Could you retype all of the data below exactly as given?

▼

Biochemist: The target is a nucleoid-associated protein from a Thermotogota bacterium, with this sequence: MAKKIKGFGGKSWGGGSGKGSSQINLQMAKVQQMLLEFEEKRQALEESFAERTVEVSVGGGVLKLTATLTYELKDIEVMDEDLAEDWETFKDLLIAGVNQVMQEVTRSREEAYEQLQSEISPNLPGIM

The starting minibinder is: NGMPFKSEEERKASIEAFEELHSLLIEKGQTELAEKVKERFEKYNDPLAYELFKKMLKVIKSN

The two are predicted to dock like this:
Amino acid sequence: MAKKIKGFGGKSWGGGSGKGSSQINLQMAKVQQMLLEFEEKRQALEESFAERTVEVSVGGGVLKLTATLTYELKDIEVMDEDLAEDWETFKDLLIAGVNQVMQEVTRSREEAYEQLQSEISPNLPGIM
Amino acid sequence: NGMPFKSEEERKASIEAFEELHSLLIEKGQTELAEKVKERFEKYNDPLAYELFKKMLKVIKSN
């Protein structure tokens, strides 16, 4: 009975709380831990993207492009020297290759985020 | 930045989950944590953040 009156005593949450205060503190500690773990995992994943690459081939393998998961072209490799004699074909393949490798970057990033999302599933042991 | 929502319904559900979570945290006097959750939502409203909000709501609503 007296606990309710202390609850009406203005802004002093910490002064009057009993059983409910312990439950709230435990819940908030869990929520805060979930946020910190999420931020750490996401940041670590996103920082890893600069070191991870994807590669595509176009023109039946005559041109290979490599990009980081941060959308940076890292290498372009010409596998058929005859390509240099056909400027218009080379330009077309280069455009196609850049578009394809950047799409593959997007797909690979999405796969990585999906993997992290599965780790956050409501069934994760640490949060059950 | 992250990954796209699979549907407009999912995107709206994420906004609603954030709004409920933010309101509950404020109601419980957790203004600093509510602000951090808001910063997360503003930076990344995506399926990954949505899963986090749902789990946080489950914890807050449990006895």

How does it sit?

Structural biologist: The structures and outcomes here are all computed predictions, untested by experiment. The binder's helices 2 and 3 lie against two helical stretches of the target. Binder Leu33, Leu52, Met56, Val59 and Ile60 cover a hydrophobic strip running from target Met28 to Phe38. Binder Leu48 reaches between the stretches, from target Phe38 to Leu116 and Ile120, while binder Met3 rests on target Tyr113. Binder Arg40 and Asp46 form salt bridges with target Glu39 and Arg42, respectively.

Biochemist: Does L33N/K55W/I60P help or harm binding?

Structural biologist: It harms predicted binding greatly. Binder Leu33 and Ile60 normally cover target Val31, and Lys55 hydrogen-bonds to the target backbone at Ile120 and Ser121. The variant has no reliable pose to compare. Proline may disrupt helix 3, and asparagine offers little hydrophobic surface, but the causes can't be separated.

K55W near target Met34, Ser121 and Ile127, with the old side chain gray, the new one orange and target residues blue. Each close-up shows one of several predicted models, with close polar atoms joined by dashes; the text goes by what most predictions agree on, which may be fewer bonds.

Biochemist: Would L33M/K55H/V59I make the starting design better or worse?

▲

▸ **EXERCISE RESULT**
Biochemist: The target is a nucleoid-associated protein from a Thermotogota bacterium, with this sequence: MAKKIKGFGGKSWGGGSGKGSSQINLQMAKVQQMLLEFEEKRQALEESFAERTVEVSVGGGVLKLTATLTYELKDIEVMDEDLAEDWETFKDLLIAGVNQVMQEVTRSREEAYEQLQSEISPNLPGIM

The starting minibinder is: NGMPFKSEEERKASIEAFEELHSLLIEKGQTELAEKVKERFEKYNDPLAYELFKKMLKVIKSN

The two are predicted to dock like this:
Amino acid sequence: MAKKIKGFGGKSWGGGSGKGSSQINLQMAKVQQMLLEFEEKRQALEESFAERTVEVSVGGGVLKLTATLTYELKDIEVMDEDLAEDWETFKDLLIAGVNQVMQEVTRSREEAYEQLQSEISPNLPGIM
Amino acid sequence: NGMPFKSEEERKASIEAFEELHSLLIEKGQTELAEKVKERFEKYNDPLAYELFKKMLKVIKSN
């Protein structure tokens, strides 16, 4: 009975709380831990993207492009020297290759985020 | 930045989950944590953040 009156005593949450205060503190500690773990995992994943690459081939393998998961072209490799004699074909393949490798970057990033999302599933042991 | 929502319904559900979570945290006097959750939502409203909000709501609503 007296606990309710202390609850009406203005802004002093910490002064009057009993059983409910312990439950709230435990819940908030869990929520805060979930946020910190999420931020750490996401940041670590996103920082890893600069070191991870994807590669595509176009023109039946005559041109290979490599990009980081941060959308940076890292290498372009010409596998058929005859390509240099056909400027218009080379330009077309280069455009196609850049578009394809950047799409593959997007797909690979999405796969990585999906993997992290599965780790956050409501069934994760640490949060059950 | 992250990954796209699979549907407009999912995107709206994420906004609603954030709004409920933010309101509950404020109601419980957790203004600093509510602000951090808001910063997360503003930076990344995506399926990954949505899963986090749902789990946080489950914890807050449990006895």

How does it sit?

Structural biologist: The structures and outcomes here are all computed predictions, untested by experiment. The binder's helices 2 and 3 lie against two helical stretches of the target. Binder Leu33, Leu52, Met56, Val59 and Ile60 cover a hydrophobic strip running from target Met28 to Phe38. Binder Leu48 reaches between the stretches, from target Phe38 to Leu116 and Ile120, while binder Met3 rests on target Tyr113. Binder Arg40 and Asp46 form salt bridges with target Glu39 and Arg42, respectively.

Biochemist: Does L33N/K55W/I60P help or harm binding?

Structural biologist: It harms predicted binding greatly. Binder Leu33 and Ile60 normally cover target Val31, and Lys55 hydrogen-bonds to the target backbone at Ile120 and Ser121. The variant has no reliable pose to compare. Proline may disrupt helix 3, and asparagine offers little hydrophobic surface, but the causes can't be separated.

K55W near target Met34, Ser121 and Ile127, with the old side chain gray, the new one orange and target residues blue. Each close-up shows one of several predicted models, with close polar atoms joined by dashes; the text goes by what most predictions agree on, which may be fewer bonds.

Biochemist: Would L33M/K55H/V59I make the starting design better or worse?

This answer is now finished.